Stephen Schneider on the scientist as sceptic:

So we're going to talk about the issue of scepticism. I'm going to start right out now; what's the difference between scepticism and denial? There's no such thing as a good scientist who isn't a sceptic. I changed my opinion in 1970 from cooling to warming, published it first, it's one of my proudest moments in science because we found, as the evidence accumulated, that there were a number of reasons, it's all explained in chapter one of Science as a Contact Sport, and I still have to hear things from those famous climate professors, the ones that publish all the papers in the referee journals, professors Limbaugh and Will, you know, about how... 'Oh Schneider, he's just an environmentalist for all temperatures', it's a great line!....

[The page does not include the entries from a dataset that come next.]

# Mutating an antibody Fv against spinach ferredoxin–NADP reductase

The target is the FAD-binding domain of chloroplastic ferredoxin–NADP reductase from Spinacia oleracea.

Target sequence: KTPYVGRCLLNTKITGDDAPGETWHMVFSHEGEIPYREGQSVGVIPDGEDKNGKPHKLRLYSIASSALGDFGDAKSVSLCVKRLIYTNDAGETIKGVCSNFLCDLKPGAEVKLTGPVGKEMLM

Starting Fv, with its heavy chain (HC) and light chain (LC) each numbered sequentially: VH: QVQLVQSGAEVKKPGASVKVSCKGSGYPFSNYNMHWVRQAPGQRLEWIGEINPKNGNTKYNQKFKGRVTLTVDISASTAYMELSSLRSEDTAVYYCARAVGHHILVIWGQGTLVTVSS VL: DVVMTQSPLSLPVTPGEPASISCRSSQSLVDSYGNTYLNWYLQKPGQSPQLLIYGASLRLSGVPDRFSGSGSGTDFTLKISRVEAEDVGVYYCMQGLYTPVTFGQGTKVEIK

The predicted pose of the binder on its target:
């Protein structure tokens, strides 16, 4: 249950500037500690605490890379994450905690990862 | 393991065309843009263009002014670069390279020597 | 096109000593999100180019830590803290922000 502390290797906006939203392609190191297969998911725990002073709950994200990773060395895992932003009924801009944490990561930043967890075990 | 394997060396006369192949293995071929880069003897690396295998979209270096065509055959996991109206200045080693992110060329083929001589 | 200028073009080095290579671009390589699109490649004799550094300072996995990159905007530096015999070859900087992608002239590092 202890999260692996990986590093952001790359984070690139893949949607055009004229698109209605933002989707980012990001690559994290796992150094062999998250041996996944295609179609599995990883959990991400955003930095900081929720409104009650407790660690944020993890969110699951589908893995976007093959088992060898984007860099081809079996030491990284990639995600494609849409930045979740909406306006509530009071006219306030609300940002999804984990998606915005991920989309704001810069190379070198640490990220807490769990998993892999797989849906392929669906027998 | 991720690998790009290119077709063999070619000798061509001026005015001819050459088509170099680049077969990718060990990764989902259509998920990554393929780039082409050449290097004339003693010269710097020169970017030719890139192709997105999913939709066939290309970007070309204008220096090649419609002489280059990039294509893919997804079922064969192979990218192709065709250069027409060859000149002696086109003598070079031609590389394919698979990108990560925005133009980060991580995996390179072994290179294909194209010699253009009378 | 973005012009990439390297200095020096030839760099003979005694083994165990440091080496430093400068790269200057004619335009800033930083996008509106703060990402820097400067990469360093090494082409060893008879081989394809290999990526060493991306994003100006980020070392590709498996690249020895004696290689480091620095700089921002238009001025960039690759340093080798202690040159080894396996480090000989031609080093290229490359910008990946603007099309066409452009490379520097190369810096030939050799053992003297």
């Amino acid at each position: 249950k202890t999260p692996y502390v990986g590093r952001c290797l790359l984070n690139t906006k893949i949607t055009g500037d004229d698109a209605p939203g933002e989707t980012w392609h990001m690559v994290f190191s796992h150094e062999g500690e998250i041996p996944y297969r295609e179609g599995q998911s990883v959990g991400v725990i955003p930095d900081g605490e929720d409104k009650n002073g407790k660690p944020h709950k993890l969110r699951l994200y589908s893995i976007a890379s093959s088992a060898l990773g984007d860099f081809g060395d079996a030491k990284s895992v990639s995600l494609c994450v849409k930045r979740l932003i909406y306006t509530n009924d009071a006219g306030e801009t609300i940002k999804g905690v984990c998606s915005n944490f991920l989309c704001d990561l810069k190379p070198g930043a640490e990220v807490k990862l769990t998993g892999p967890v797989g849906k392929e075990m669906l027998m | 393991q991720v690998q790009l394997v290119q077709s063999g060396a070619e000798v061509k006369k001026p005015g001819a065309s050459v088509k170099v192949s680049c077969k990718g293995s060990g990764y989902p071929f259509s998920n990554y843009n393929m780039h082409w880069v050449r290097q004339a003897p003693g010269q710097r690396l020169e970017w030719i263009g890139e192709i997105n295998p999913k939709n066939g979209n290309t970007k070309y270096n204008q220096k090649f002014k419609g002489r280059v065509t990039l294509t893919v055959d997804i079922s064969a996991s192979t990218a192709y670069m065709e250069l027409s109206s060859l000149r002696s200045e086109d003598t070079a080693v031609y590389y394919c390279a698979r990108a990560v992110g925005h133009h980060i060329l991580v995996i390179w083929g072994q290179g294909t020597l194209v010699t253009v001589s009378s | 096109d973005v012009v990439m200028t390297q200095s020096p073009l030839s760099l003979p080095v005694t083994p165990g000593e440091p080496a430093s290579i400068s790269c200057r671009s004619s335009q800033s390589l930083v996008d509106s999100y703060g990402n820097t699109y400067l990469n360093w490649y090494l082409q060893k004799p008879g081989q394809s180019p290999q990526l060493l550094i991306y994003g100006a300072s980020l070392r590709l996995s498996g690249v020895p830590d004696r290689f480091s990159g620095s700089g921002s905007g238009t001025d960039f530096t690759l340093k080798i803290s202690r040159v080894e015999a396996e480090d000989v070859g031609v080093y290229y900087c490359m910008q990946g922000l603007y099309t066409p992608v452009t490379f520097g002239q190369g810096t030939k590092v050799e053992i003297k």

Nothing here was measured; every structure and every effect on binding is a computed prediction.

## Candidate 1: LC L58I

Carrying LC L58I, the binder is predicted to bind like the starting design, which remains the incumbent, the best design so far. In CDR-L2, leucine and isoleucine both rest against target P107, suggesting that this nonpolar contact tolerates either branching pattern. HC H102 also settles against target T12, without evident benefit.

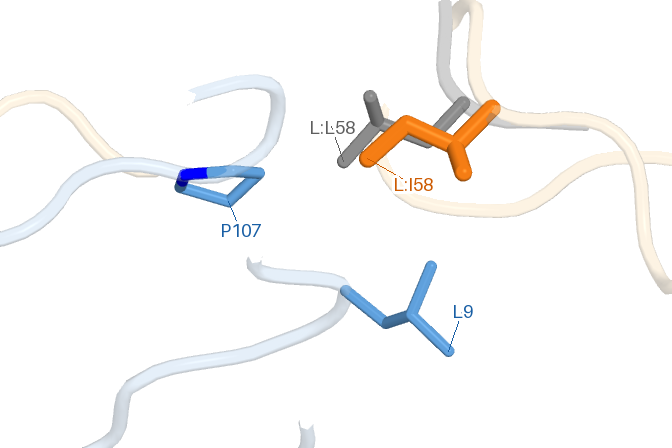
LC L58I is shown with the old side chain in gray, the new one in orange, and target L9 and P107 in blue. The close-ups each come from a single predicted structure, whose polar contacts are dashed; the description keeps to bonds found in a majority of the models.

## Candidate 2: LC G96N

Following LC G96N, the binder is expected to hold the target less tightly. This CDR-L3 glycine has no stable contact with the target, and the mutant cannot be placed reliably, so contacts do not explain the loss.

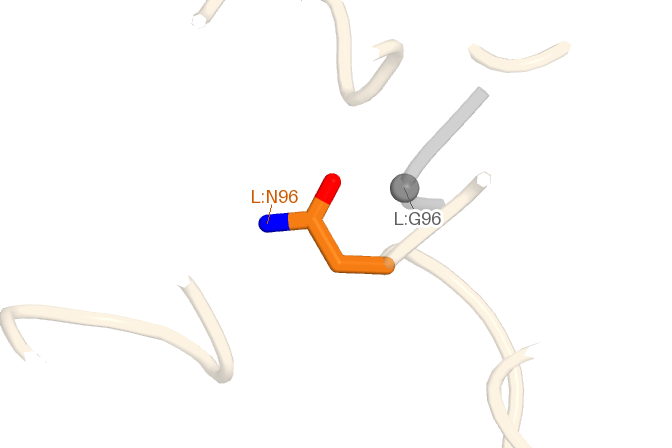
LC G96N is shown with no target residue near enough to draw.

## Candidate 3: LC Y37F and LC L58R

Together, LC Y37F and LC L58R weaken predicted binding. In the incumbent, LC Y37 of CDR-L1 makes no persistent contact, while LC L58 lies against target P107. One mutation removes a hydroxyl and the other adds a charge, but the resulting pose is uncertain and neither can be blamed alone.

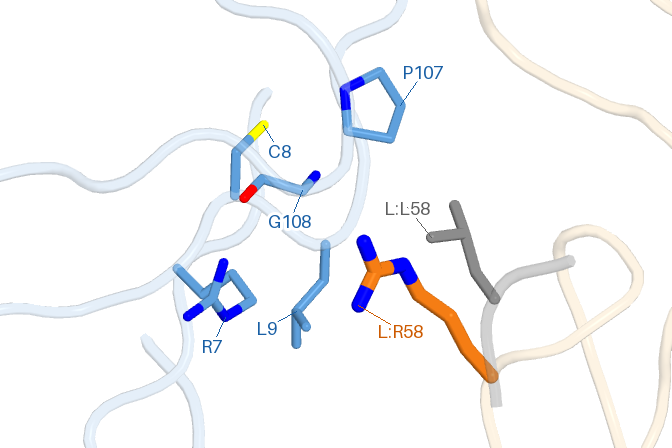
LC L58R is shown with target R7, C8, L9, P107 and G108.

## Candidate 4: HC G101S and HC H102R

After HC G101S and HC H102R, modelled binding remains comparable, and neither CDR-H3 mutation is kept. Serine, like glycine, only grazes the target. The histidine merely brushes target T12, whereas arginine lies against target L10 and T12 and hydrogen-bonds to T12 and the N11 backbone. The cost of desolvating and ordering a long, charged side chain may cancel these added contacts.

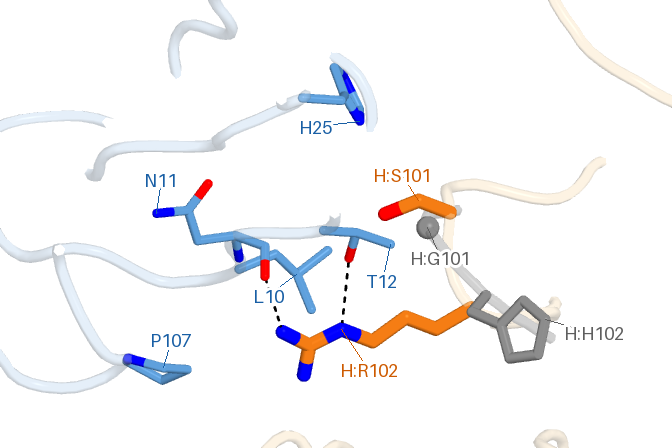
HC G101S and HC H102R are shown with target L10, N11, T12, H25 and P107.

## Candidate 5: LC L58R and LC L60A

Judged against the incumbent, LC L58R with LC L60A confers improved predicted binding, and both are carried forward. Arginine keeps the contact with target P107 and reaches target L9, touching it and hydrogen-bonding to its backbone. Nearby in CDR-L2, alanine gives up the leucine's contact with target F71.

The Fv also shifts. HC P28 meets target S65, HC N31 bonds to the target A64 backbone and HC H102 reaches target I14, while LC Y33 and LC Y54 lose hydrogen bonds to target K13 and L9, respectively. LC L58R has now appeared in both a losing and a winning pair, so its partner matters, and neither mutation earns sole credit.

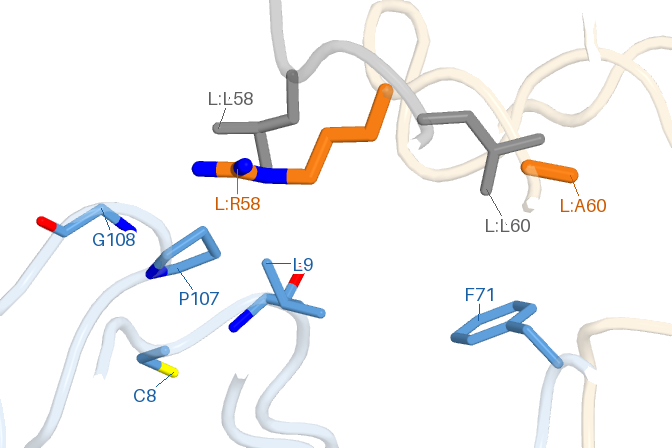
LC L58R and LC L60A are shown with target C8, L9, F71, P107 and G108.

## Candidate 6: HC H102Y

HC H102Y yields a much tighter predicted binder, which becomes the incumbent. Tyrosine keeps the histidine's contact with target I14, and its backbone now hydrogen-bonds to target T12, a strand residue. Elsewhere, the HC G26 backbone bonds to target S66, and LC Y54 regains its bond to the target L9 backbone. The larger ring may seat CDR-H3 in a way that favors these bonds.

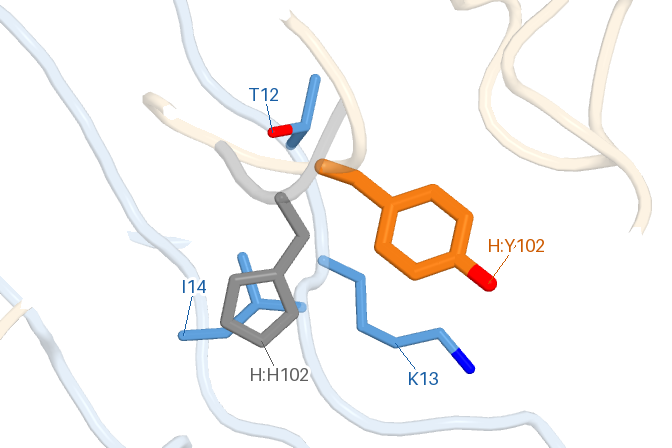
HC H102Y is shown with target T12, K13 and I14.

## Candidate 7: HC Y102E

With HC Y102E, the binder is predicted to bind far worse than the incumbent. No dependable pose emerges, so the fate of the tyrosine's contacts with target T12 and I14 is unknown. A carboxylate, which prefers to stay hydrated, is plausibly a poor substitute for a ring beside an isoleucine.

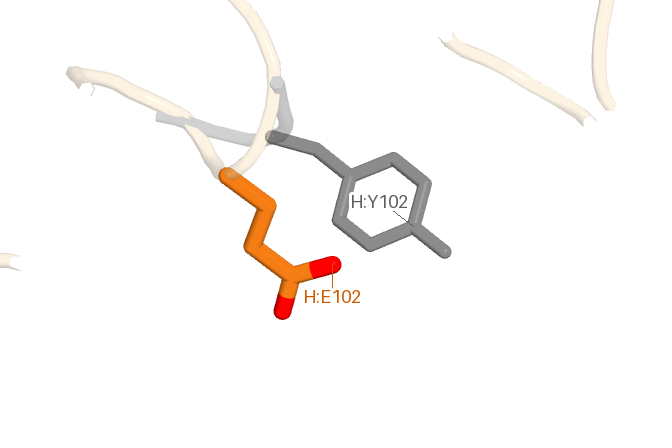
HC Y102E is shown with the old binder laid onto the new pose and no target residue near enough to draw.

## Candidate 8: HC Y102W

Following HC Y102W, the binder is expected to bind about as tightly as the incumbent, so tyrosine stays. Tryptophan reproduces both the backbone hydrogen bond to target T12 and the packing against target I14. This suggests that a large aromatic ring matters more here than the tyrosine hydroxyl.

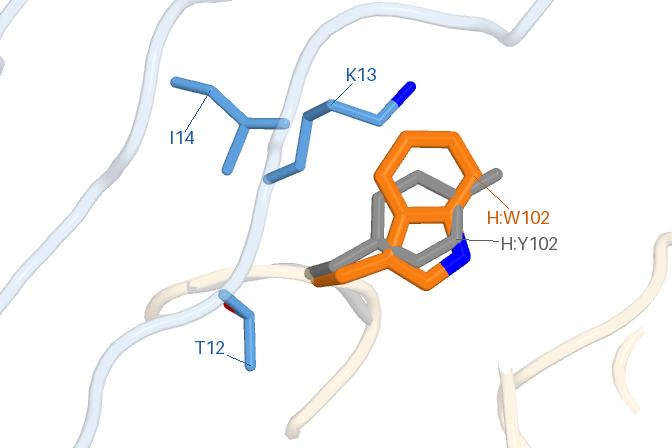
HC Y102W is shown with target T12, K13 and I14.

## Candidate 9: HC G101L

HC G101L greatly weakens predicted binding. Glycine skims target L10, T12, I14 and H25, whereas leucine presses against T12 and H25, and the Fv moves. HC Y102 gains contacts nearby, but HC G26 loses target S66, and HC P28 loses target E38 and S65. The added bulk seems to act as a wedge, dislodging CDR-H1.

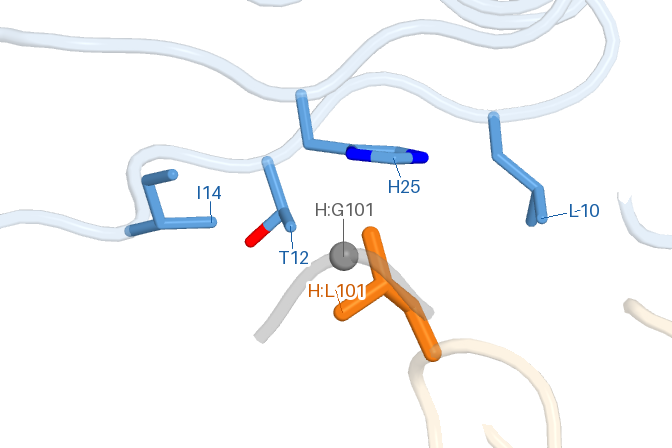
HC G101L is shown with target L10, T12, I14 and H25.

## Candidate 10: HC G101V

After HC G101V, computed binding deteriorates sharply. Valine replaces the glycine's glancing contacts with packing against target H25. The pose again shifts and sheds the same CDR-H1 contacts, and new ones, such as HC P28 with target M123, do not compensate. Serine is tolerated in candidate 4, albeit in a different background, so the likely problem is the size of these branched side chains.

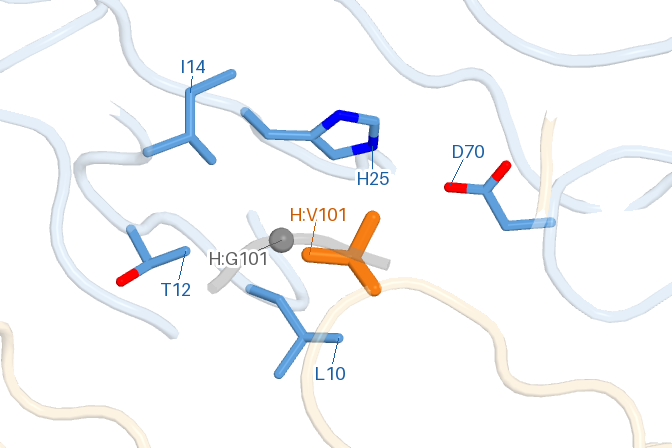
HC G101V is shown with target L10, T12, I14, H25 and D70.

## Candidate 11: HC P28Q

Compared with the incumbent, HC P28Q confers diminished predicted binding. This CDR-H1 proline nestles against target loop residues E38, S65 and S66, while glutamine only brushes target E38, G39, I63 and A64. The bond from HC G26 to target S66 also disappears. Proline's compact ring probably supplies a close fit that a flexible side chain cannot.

The purpose in the advocacy world is to win for the client or the ideology. In science that is a quick ticket to not getting funded, not getting promoted and not getting your papers accepted. So you don't start with a level playing field because the two epistemologies of advocacy and science are so diametrical that it therefore is actually career counterproductive for scientists to try to act in the same behavioural way that the opponents do.